**TASK BRIEF**
The listing below holds a line with "Lys54→Arg, with no" and a later line with "Tyr47 had spread". Write out those two lines and every line between them, exactly, and nothing else.

**DATA**
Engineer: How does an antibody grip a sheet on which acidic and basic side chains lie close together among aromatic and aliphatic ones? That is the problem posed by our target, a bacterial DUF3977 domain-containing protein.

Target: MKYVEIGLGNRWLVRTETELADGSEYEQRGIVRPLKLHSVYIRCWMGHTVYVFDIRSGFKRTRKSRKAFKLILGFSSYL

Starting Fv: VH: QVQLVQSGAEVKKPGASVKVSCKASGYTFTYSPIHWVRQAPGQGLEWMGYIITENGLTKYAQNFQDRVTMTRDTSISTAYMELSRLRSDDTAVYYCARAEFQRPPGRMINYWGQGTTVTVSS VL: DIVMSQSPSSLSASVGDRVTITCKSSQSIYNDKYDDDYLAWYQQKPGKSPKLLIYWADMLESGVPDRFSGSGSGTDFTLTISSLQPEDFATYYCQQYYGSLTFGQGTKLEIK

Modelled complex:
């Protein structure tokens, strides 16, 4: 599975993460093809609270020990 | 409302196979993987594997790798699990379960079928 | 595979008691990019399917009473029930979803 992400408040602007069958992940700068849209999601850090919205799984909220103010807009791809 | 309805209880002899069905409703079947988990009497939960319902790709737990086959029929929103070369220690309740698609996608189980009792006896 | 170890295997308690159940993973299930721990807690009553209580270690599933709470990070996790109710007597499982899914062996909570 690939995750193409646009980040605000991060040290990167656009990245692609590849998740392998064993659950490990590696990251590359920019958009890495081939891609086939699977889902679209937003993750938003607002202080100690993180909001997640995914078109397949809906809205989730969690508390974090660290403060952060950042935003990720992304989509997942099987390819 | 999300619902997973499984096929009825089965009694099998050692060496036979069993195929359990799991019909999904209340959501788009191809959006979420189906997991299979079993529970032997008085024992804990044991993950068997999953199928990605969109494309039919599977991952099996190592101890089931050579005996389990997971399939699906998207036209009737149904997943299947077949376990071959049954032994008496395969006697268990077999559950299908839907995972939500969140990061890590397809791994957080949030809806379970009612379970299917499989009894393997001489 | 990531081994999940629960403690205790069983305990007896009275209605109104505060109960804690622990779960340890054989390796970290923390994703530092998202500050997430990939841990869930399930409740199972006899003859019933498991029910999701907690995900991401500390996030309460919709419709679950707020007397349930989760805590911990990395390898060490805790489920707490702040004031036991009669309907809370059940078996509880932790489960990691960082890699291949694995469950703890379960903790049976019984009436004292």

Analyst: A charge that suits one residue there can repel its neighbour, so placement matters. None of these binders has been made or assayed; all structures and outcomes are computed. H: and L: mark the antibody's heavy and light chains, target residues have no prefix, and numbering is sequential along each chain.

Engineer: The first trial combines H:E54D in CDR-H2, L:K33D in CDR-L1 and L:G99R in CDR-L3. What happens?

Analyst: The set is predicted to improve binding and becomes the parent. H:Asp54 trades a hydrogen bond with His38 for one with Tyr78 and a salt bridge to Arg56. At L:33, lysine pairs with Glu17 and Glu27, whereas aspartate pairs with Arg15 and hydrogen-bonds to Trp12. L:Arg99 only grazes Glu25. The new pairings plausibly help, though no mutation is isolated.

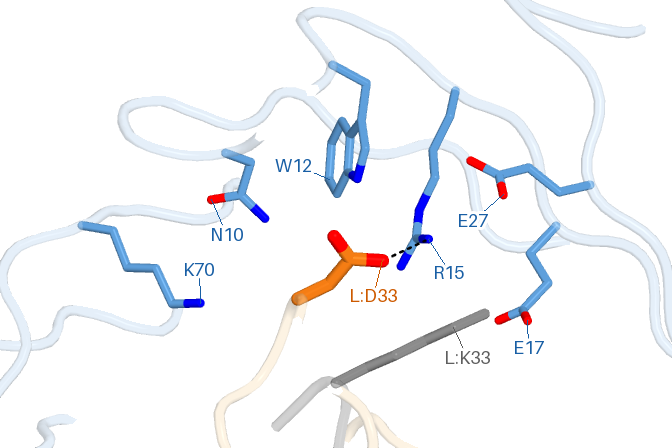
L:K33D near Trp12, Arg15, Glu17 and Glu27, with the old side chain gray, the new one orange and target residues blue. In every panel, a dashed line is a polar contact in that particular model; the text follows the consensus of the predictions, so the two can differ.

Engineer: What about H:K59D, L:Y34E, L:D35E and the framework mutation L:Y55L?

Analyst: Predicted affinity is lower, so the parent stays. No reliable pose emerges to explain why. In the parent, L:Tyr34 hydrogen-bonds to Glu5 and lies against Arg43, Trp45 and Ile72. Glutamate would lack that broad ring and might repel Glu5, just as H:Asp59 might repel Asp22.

---

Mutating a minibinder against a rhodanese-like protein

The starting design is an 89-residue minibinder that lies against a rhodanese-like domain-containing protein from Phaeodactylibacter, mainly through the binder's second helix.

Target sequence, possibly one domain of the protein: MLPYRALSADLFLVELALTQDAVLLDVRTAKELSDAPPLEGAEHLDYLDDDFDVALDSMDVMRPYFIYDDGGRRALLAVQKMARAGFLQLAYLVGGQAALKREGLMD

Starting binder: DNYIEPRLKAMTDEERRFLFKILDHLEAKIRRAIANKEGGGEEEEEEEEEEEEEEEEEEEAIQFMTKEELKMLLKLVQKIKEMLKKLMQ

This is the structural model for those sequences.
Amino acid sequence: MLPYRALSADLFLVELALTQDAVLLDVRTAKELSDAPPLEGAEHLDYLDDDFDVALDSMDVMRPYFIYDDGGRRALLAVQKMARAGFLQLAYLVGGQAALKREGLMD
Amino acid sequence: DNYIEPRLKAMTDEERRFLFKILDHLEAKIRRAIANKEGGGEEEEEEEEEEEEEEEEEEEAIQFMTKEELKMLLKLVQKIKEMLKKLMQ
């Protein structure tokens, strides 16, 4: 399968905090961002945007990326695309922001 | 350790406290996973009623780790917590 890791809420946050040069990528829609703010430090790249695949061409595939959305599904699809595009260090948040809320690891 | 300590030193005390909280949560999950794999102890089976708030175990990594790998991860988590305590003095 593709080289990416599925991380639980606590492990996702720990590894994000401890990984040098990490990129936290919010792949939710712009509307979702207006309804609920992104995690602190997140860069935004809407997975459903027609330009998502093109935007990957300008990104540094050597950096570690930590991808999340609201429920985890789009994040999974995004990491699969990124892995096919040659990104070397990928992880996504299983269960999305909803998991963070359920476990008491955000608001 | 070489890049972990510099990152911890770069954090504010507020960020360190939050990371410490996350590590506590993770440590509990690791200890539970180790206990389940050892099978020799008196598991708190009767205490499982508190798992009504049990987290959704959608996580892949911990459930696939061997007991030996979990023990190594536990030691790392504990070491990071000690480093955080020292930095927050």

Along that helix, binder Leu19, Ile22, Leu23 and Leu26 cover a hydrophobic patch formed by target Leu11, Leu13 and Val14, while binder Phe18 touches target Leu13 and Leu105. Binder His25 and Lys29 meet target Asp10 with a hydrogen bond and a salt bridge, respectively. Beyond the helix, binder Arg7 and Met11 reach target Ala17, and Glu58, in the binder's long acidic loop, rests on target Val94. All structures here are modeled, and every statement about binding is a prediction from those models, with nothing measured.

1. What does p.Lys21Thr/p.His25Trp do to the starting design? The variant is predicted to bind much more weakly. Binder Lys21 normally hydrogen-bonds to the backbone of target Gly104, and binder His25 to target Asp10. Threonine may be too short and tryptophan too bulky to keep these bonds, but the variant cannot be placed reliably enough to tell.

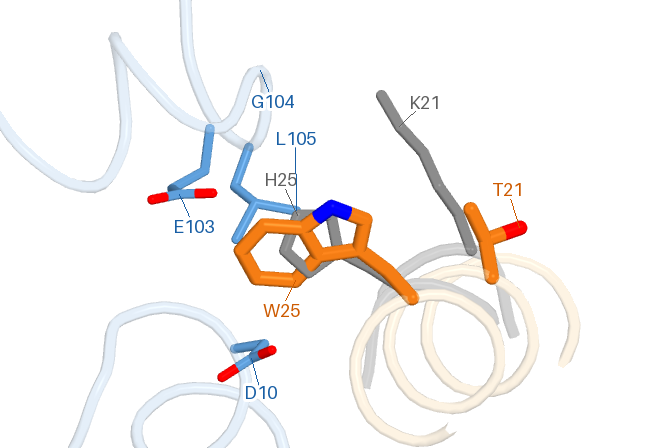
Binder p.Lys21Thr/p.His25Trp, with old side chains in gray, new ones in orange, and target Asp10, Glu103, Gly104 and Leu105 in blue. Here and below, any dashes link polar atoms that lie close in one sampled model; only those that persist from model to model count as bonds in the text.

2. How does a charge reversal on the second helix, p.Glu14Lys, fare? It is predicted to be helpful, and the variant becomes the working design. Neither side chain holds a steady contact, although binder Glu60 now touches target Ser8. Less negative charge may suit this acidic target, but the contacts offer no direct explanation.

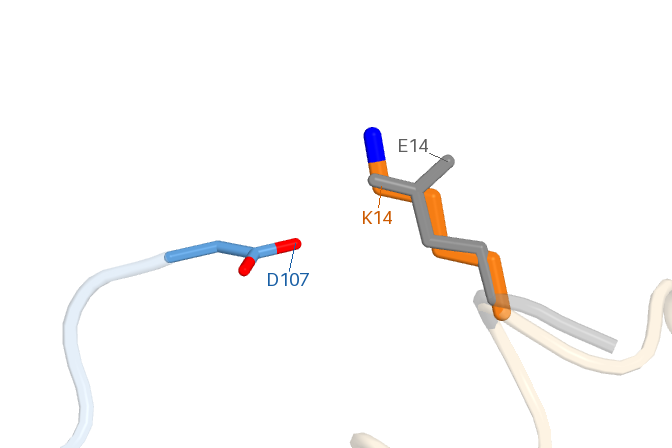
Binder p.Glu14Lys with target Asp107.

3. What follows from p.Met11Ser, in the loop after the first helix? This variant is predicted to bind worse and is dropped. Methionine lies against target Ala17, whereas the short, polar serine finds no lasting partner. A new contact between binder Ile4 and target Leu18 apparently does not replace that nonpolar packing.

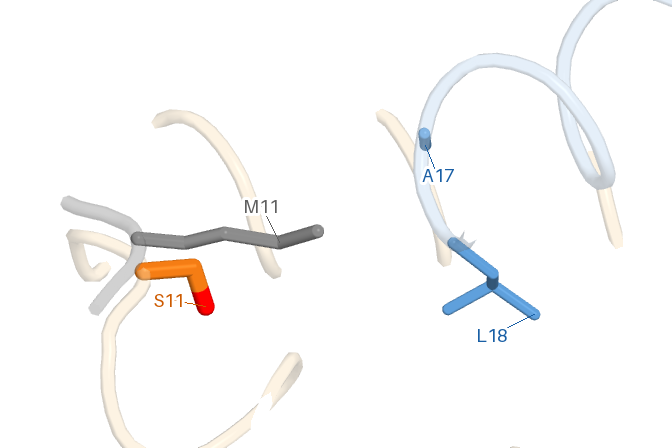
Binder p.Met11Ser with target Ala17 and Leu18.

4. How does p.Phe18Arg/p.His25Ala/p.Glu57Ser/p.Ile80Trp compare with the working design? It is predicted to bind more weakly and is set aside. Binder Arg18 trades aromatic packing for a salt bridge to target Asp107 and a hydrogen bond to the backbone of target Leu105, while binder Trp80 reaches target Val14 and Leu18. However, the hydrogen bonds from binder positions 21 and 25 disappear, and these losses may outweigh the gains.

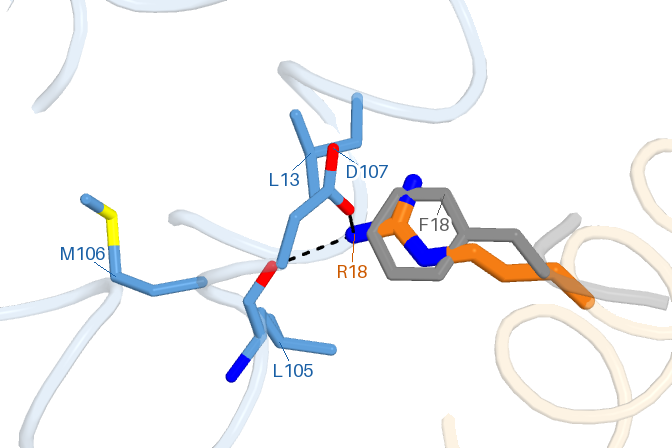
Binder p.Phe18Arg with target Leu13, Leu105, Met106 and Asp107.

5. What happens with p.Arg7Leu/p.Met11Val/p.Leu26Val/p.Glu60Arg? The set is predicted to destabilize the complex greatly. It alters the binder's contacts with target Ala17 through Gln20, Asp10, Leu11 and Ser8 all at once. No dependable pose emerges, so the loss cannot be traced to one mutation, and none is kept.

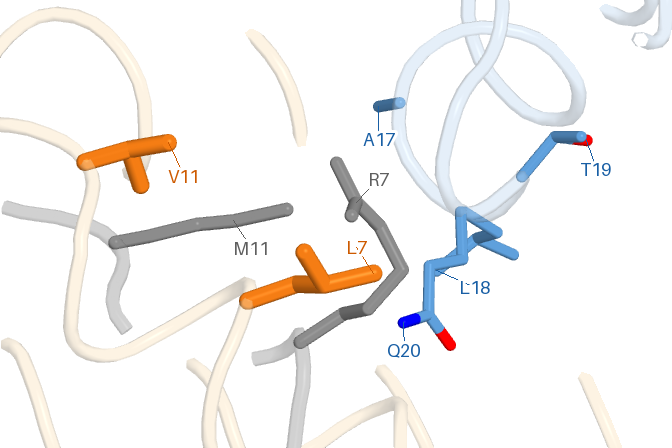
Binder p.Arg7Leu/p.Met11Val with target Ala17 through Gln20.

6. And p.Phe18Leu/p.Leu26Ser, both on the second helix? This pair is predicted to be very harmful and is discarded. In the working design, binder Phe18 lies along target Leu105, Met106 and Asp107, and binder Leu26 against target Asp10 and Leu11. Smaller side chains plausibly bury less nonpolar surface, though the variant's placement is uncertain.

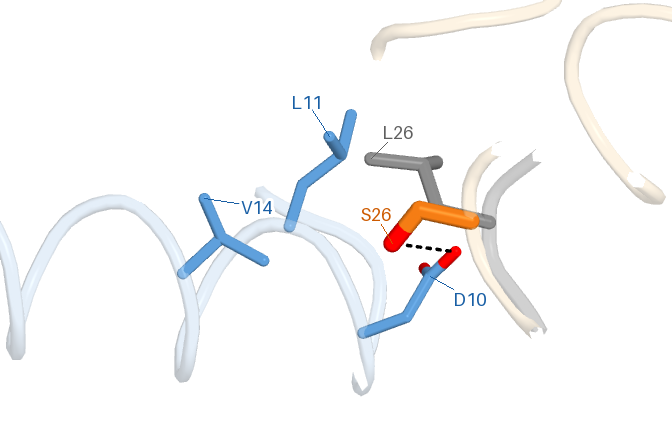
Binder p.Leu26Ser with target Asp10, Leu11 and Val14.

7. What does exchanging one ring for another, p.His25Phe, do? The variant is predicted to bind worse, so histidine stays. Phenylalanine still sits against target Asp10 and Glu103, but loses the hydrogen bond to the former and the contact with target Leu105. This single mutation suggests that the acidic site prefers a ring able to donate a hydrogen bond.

==

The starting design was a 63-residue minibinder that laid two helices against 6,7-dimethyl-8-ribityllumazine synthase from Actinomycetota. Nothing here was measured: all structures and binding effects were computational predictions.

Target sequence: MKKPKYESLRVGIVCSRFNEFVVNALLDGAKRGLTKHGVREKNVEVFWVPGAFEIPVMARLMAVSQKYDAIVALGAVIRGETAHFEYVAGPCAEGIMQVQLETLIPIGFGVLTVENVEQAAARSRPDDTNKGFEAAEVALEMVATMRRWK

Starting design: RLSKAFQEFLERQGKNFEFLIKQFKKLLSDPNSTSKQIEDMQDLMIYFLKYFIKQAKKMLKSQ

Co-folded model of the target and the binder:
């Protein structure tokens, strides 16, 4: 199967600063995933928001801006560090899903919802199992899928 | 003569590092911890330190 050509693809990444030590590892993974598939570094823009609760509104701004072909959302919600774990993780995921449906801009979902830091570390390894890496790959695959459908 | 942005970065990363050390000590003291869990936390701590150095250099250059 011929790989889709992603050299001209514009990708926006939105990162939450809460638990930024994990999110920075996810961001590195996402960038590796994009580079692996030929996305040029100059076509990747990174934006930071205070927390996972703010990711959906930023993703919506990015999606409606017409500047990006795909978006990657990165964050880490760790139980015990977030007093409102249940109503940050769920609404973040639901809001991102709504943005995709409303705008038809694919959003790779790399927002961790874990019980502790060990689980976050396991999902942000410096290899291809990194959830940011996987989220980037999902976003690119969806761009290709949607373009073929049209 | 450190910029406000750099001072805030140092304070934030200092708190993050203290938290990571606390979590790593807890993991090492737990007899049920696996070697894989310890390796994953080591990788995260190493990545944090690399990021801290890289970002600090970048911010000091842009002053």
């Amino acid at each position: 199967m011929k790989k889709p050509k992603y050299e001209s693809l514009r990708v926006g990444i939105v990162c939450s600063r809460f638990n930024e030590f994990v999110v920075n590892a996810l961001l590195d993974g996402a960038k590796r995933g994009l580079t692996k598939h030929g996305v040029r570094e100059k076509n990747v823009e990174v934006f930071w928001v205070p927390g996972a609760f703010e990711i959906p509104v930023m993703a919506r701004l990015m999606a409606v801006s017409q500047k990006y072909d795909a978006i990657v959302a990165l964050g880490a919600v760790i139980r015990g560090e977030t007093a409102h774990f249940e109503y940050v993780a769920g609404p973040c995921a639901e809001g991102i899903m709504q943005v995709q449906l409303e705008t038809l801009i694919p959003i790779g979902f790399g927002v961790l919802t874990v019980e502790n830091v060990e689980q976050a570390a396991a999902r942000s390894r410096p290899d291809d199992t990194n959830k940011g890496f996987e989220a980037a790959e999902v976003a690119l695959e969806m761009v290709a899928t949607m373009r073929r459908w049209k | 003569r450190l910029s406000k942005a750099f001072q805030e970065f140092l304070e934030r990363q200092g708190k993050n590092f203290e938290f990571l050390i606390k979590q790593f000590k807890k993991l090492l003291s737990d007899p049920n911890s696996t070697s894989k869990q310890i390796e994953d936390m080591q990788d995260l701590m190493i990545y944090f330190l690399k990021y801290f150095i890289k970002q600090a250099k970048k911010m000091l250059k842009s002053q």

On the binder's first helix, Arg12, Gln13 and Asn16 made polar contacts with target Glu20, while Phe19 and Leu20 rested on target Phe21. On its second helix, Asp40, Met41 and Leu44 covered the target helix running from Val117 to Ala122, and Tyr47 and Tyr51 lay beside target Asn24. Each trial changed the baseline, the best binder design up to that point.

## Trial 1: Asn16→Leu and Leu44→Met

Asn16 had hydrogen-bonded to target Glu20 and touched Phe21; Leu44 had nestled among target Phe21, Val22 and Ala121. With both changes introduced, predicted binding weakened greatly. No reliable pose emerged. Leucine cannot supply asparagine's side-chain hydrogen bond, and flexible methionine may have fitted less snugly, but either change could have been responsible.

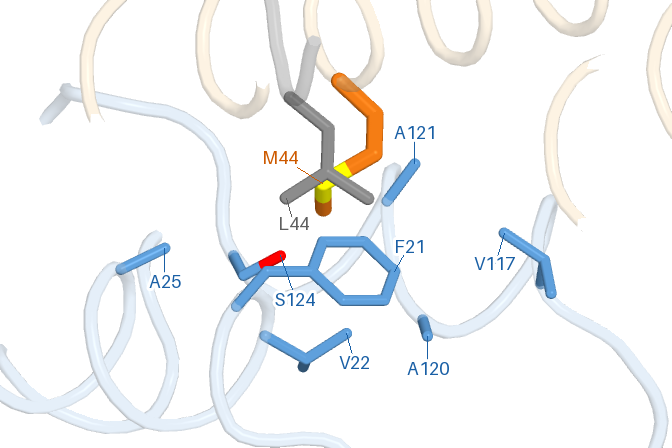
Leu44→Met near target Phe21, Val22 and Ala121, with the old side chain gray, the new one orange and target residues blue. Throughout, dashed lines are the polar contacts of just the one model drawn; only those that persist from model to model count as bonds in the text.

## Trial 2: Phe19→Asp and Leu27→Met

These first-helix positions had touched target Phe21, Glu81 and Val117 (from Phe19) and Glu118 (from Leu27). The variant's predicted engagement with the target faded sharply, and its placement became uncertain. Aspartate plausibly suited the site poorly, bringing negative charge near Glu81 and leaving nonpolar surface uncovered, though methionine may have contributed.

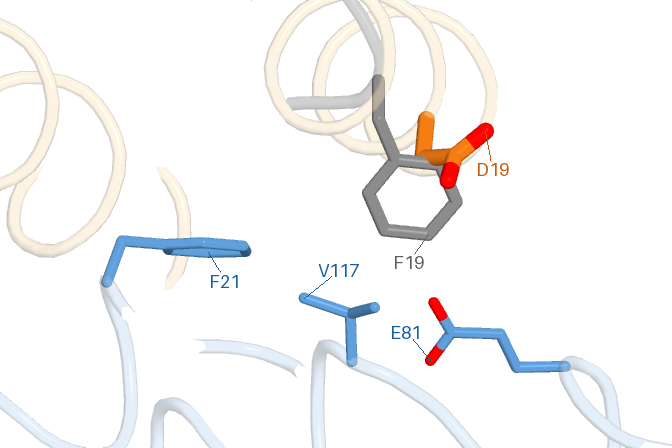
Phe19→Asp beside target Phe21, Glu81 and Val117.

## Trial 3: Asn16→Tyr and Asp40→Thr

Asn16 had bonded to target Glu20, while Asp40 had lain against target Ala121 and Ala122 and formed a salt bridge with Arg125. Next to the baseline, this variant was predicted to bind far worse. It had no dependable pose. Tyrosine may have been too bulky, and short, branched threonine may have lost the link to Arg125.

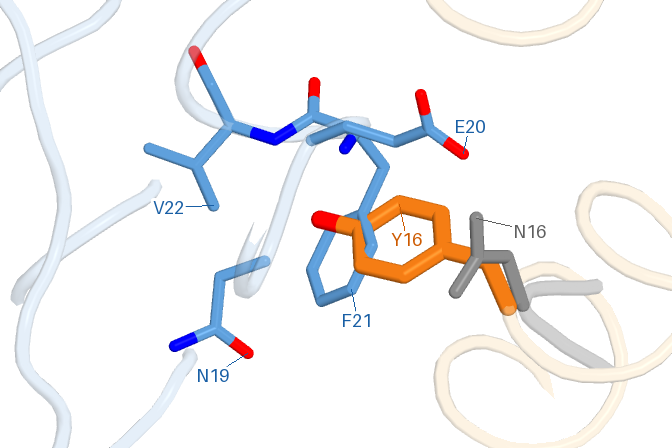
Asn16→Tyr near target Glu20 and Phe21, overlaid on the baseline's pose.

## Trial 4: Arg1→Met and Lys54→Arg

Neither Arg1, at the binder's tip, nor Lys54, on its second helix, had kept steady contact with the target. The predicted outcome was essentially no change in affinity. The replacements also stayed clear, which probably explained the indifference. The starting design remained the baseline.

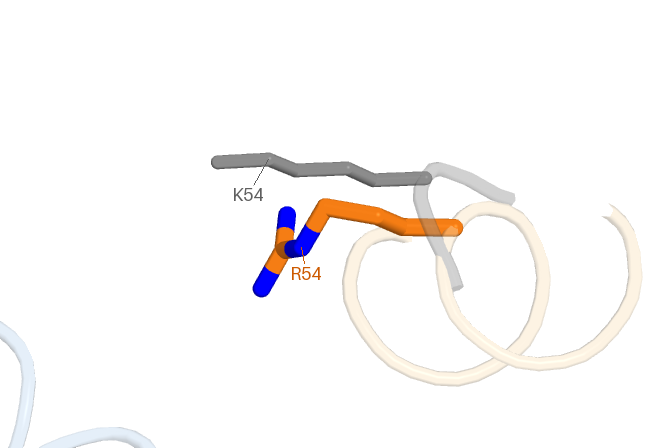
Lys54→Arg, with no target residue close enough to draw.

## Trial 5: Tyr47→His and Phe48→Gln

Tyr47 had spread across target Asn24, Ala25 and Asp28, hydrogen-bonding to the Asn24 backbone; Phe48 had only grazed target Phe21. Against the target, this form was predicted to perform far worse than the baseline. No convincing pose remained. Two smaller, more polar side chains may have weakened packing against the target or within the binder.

**WRITTEN RESPONSE**
Lys54→Arg, with no target residue close enough to draw.

## Trial 5: Tyr47→His and Phe48→Gln

Tyr47 had spread across target Asn24, Ala25 and Asp28, hydrogen-bonding to the Asn24 backbone; Phe48 had only grazed target Phe21. Against the target, this form was predicted to perform far worse than the baseline. No convincing pose remained. Two smaller, more polar side chains may have weakened packing against the target or within the binder.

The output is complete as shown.